On January 22, 1993, Aimal Kansai, a twenty-nine-year-old Pakistani citizen, enraged by U.S. policy toward Muslim nations, traded in his AR-15 (bought a few days earlier) and purchased a Chinese-version AK at a Virginia gun shop. Three days later, he stopped his car on Dolley Madison Boulevard next to a line of cars waiting to turn into the Central Intelligence Agency headquarters in Langley, Virginia.

He later wrote that he wanted to kill CIA director James Woolsey or his predecessor, Robert Gates, but he knew that entry to the secure facility would be impossible. He settled for aiming his AK point-blank at a group of commuters waiting to make a left turn. Firing through their car windows, Kansai shot and killed two CIA employees and injured three others before he sped away.

Police found shell casings at the scene and knew they were from an AK. As they canvassed local gun shops, they received a call from Kansai’s roommate, who reported the man missing. He had last seen Kansai on the day of the shootings. Two days later, the roommate called police again, telling them that he thought Kansai might have been involved in the shootings.

When police searched the apartment, they found an AK and several other rifles. They also discovered clothes that matched witnesses’ descriptions and what appeared to be car window glass stuck to the clothing. Subsequent ballistics tests showed that the shell casings found at the scene matched Kansai’s AK. The glass matched the shot-out car windows.

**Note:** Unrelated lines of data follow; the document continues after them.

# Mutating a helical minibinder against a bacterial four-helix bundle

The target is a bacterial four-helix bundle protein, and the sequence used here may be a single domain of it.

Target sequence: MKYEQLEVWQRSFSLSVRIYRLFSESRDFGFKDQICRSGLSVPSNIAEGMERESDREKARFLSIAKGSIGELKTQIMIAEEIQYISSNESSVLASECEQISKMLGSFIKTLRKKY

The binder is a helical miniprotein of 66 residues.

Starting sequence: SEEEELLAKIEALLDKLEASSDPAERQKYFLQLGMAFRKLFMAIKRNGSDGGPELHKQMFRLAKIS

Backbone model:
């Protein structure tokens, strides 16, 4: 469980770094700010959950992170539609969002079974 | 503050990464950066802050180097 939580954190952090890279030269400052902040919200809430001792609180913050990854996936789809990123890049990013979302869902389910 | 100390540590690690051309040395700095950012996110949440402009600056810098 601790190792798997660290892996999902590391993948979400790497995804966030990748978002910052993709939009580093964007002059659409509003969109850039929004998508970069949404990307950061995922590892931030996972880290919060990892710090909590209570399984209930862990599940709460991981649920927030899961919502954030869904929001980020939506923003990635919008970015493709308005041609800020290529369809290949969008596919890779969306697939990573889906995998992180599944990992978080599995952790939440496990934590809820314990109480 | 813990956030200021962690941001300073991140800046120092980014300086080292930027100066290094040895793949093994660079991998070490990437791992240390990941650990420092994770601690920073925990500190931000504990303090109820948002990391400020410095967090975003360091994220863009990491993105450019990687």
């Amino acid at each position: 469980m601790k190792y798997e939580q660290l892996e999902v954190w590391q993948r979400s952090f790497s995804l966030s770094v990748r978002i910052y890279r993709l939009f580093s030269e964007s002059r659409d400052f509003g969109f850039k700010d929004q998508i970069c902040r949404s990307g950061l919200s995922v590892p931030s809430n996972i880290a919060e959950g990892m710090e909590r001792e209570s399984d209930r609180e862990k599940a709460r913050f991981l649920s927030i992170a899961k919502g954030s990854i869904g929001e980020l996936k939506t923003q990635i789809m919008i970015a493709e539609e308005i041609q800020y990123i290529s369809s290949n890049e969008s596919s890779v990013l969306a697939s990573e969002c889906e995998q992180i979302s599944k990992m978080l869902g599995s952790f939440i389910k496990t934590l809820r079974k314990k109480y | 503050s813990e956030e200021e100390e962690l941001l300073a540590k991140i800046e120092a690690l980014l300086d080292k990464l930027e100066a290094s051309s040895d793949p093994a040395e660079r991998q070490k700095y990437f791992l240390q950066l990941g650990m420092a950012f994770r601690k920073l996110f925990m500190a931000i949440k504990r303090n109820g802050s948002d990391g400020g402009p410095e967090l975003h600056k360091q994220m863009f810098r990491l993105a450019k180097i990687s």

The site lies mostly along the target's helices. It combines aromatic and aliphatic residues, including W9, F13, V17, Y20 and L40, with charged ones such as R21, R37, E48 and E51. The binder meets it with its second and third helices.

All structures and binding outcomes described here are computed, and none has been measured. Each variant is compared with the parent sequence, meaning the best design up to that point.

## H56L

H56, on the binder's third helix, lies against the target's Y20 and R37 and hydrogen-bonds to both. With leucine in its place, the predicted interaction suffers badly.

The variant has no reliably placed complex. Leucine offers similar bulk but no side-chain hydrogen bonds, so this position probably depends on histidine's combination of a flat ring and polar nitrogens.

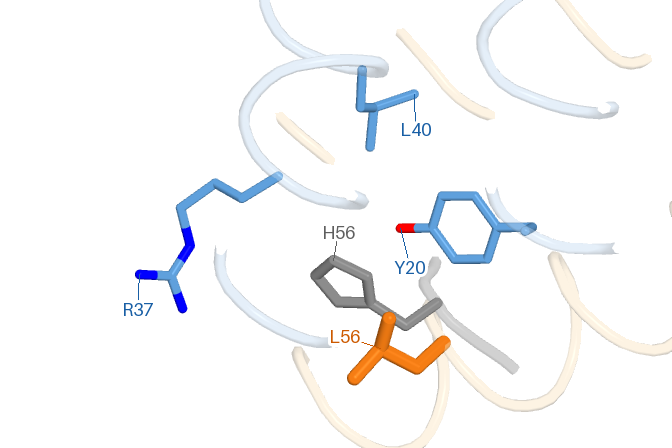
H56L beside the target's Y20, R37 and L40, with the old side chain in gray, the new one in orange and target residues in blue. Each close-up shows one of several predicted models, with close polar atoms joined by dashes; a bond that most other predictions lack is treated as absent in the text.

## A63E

The Washington, D.C., area was stunned by the randomness of the crime. Even though the victims were CIA employees, and one was in covert operations, many in the region saw them as regular people killed on their way to the office on an ordinary Monday morning. It could have been almost anybody. The CIA “hardened” its entrance (the building itself is about a quarter mile in from the entry point) with round-the-clock manned SUVs and security teams sitting in cars up and down Dolley Madison Boulevard. Rolling patrols started as construction began on a permanent security booth with bulletproof windows.

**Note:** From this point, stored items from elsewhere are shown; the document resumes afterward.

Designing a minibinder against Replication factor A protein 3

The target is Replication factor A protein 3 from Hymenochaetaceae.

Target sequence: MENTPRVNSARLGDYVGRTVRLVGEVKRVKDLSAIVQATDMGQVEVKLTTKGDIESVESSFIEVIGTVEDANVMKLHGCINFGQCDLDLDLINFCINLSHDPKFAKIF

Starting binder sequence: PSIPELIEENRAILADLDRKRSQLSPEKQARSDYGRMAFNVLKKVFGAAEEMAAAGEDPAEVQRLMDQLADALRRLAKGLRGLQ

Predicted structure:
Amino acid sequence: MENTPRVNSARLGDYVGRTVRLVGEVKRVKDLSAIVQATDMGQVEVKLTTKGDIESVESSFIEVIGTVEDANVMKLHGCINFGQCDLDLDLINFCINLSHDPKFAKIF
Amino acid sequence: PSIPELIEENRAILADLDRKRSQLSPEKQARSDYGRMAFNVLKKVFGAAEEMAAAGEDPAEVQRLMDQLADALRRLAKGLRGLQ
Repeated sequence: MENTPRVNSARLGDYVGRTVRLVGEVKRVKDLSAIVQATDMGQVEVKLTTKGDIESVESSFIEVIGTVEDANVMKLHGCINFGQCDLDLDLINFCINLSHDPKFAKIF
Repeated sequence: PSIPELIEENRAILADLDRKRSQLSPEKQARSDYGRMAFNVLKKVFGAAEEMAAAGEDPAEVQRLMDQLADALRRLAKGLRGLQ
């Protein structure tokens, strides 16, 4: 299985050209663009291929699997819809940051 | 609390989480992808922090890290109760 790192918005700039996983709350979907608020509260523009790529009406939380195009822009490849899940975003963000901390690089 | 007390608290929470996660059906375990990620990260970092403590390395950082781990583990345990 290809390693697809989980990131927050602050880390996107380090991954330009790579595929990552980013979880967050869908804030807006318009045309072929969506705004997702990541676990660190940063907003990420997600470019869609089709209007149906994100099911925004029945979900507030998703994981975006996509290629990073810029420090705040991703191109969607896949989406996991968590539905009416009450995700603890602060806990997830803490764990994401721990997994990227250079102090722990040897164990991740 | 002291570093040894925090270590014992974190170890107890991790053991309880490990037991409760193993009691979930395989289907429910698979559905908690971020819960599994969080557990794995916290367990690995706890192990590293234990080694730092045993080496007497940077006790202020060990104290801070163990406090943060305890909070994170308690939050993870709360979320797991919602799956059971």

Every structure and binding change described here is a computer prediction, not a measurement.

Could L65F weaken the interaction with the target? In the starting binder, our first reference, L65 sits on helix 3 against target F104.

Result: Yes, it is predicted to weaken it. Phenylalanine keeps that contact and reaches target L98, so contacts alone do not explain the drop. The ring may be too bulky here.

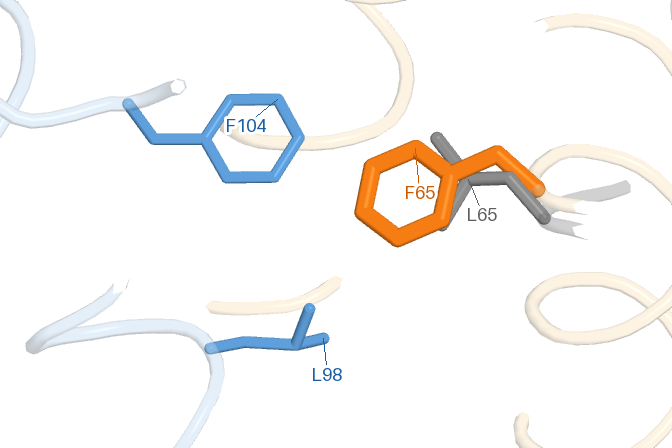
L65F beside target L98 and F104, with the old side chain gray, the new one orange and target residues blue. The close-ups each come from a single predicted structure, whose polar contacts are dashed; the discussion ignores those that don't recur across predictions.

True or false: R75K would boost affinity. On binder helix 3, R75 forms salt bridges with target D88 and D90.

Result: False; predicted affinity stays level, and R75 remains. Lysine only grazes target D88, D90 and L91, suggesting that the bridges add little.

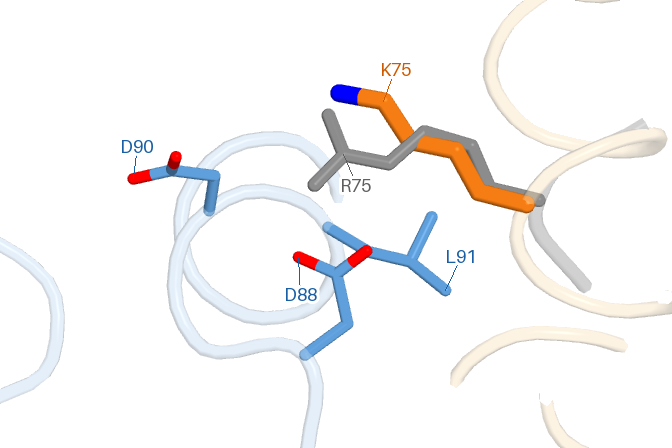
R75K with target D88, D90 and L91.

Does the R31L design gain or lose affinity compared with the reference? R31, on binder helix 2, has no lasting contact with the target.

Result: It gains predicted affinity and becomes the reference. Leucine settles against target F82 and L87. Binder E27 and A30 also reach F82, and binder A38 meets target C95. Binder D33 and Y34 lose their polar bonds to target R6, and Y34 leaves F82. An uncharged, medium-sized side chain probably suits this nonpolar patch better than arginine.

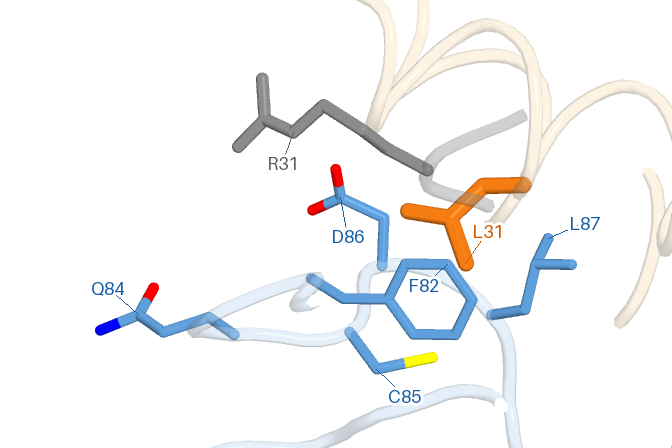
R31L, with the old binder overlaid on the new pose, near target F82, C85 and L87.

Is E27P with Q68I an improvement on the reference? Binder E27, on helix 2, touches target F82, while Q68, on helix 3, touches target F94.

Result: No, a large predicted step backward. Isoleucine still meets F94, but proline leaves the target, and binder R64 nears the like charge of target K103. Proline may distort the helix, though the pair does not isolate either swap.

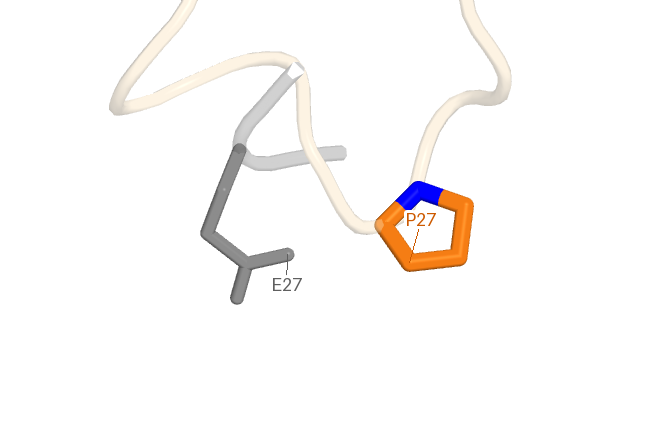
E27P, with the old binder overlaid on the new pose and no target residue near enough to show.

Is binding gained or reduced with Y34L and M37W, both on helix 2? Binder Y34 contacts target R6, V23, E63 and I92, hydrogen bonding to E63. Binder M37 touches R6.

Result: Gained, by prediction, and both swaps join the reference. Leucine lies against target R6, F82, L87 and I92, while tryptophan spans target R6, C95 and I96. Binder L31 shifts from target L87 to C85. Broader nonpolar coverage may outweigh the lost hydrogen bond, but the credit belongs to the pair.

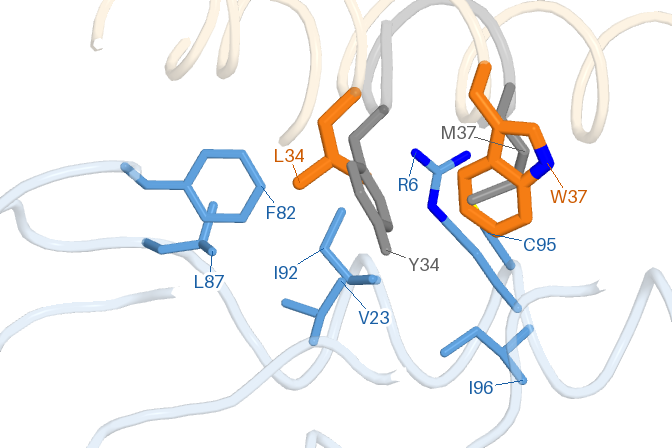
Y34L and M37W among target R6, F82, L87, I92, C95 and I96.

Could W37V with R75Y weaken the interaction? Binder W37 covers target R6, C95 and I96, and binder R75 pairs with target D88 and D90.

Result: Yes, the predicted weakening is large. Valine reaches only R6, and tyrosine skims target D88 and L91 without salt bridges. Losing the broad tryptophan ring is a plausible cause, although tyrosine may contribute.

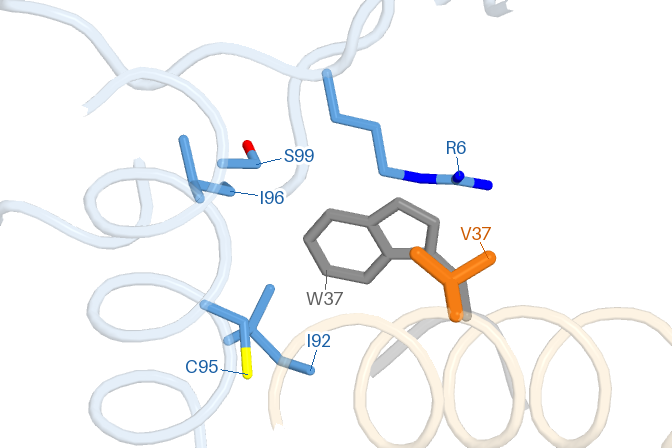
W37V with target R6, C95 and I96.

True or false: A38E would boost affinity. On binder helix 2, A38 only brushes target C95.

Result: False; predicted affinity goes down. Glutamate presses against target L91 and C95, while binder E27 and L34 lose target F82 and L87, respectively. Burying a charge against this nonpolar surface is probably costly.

Kansai had flown to Pakistan a day after the shooting, and despite the CIA’s and FBI’s best efforts, they could not get their hands on him for another four and a half years. (Eventually he was extradited to Virginia, tried, and executed for murder.) During his absence, however, the assault rifle ban moved ahead in Congress, buoyed by stories on television and in newspapers about how easy it was for Kansai to purchase his AK and emphasizing that these weapons were not for sport as the gun lobby had led many to believe but were designed to kill people. Like the Stockton shooting, the incident pushed many lawmakers who had been on the fence into voting for restrictions. This, along with stories about the use of AKs in Africa and South America, pushed even ardent pro-gun lawmakers into changing their position.

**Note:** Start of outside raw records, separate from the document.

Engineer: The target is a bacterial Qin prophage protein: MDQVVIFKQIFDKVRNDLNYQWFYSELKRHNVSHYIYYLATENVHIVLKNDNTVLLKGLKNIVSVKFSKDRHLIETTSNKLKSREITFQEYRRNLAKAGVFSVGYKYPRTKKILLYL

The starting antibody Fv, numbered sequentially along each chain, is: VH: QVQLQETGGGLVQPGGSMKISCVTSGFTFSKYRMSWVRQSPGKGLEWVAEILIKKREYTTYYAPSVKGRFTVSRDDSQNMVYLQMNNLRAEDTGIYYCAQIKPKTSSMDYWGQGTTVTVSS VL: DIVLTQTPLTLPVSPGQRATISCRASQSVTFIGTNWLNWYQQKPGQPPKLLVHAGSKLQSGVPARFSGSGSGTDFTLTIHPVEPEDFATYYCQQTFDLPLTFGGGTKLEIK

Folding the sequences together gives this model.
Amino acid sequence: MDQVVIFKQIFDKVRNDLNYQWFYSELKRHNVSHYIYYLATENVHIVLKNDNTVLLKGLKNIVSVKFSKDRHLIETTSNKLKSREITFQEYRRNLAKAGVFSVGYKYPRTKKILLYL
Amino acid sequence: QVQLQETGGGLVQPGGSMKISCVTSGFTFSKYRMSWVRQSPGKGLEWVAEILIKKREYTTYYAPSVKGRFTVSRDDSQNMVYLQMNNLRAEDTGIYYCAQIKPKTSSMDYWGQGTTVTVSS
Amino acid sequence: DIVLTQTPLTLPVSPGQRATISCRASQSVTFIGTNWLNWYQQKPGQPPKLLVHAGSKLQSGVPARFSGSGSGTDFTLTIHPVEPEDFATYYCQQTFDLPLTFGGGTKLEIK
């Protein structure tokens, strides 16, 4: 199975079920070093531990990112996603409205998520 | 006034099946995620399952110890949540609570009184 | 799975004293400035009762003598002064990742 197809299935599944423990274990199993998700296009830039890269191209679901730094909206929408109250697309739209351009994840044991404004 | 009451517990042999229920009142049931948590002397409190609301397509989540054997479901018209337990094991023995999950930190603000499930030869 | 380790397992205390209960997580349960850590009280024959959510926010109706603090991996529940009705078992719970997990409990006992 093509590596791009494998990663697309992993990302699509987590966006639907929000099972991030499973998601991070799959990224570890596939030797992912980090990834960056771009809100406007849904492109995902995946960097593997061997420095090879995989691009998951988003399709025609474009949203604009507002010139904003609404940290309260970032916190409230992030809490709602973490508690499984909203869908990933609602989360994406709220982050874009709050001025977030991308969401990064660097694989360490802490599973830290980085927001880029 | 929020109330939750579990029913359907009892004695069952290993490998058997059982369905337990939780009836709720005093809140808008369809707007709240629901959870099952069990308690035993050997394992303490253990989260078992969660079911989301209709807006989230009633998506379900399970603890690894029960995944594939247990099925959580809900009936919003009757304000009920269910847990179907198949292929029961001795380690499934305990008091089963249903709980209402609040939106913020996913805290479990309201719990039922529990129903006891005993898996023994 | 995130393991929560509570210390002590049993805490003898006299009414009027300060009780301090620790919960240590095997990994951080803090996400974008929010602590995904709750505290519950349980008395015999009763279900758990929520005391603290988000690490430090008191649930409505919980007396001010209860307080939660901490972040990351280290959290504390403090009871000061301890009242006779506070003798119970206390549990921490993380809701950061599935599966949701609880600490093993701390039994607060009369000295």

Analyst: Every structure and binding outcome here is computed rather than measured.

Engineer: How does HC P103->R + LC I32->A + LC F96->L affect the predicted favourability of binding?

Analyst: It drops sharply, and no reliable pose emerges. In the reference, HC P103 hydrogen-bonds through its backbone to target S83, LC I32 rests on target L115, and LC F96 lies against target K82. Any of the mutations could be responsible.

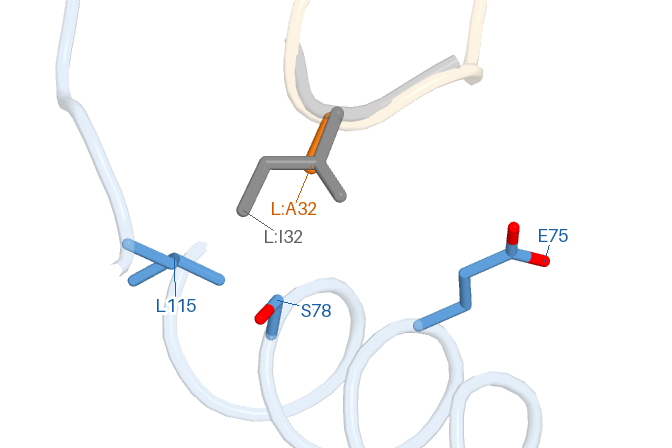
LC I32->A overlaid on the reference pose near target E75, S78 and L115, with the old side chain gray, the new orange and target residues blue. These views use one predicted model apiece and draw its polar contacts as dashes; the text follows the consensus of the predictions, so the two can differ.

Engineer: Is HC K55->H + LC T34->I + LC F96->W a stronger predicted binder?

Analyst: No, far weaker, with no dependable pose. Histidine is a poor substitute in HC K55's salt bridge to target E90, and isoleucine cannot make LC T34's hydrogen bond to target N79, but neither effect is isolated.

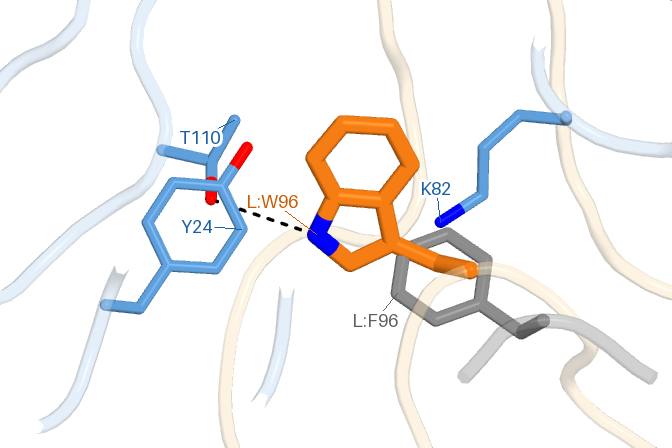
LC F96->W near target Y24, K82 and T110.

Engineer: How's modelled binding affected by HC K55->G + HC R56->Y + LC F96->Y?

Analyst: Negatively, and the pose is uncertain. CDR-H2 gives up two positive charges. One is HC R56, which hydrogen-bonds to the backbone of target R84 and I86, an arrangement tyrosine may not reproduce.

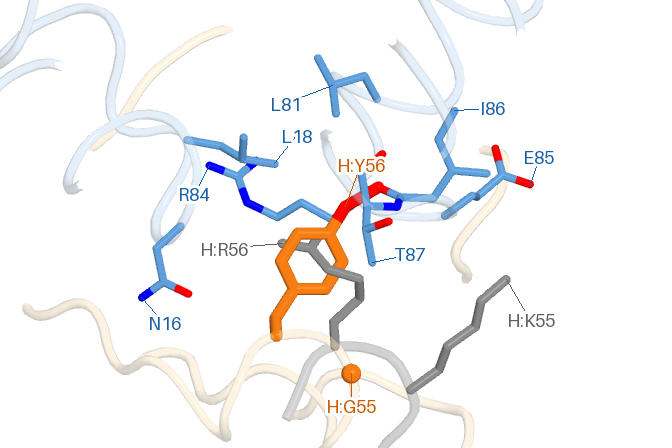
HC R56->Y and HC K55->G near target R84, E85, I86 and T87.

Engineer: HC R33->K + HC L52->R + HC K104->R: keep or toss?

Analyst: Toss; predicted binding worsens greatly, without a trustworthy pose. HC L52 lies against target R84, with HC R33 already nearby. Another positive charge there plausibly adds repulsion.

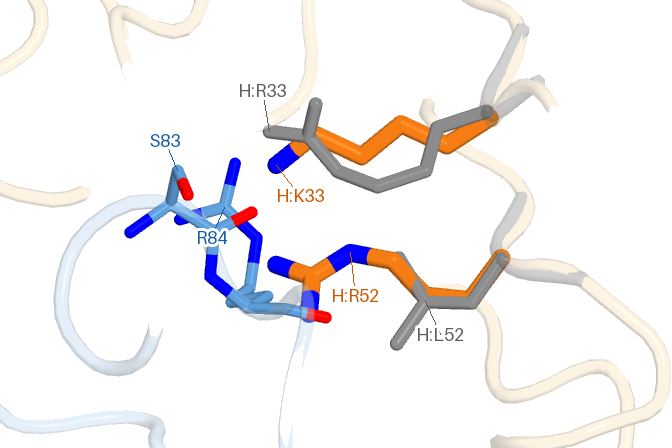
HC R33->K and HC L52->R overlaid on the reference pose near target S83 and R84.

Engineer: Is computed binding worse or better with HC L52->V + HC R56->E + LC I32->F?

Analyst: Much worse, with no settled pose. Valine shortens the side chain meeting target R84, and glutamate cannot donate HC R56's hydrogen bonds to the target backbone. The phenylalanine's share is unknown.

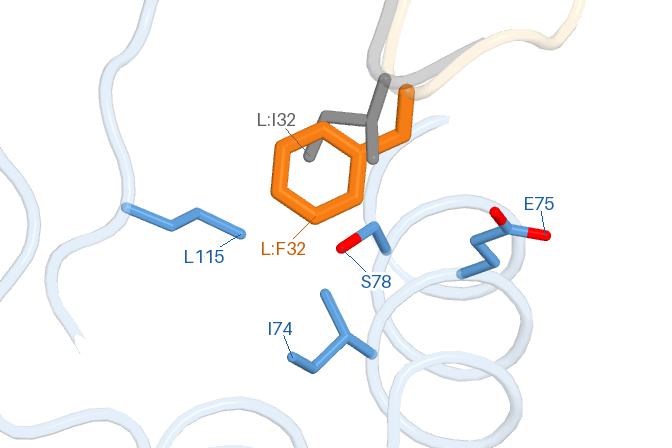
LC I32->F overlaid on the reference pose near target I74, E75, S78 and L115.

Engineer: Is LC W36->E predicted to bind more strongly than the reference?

On September 13, 1994, Congress passed the Violent Crime Control and Law Enforcement Act, which banned the manufacture, transfer, and possession of certain semiautomatic weapons. Many gun owners were furious at the new law and stepped up their criticism of Ruger, because this time, instead of a limit of fifteen rounds per magazine, the number was now ten. They believed that if the famous gun maker had not pushed for the fifteen-round limit for the import ban Congress would not have lowered it still further.

In a break for gun owners, though, Congress grandfathered weapons and magazines manufactured before the ban. Aside from the magazines being limited to ten rounds, semiautomatics could not have folding or telescoping stocks (to prevent secreting under clothes), a pistol grip (to prevent rapid hip firing), a bayonet mount, a flash suppressor (flash suppressors prevent the enemy from locating your position in the dark), or a grenade launcher. The ban also applied similar criteria to semiautomatic pistols and semiautomatic shotguns.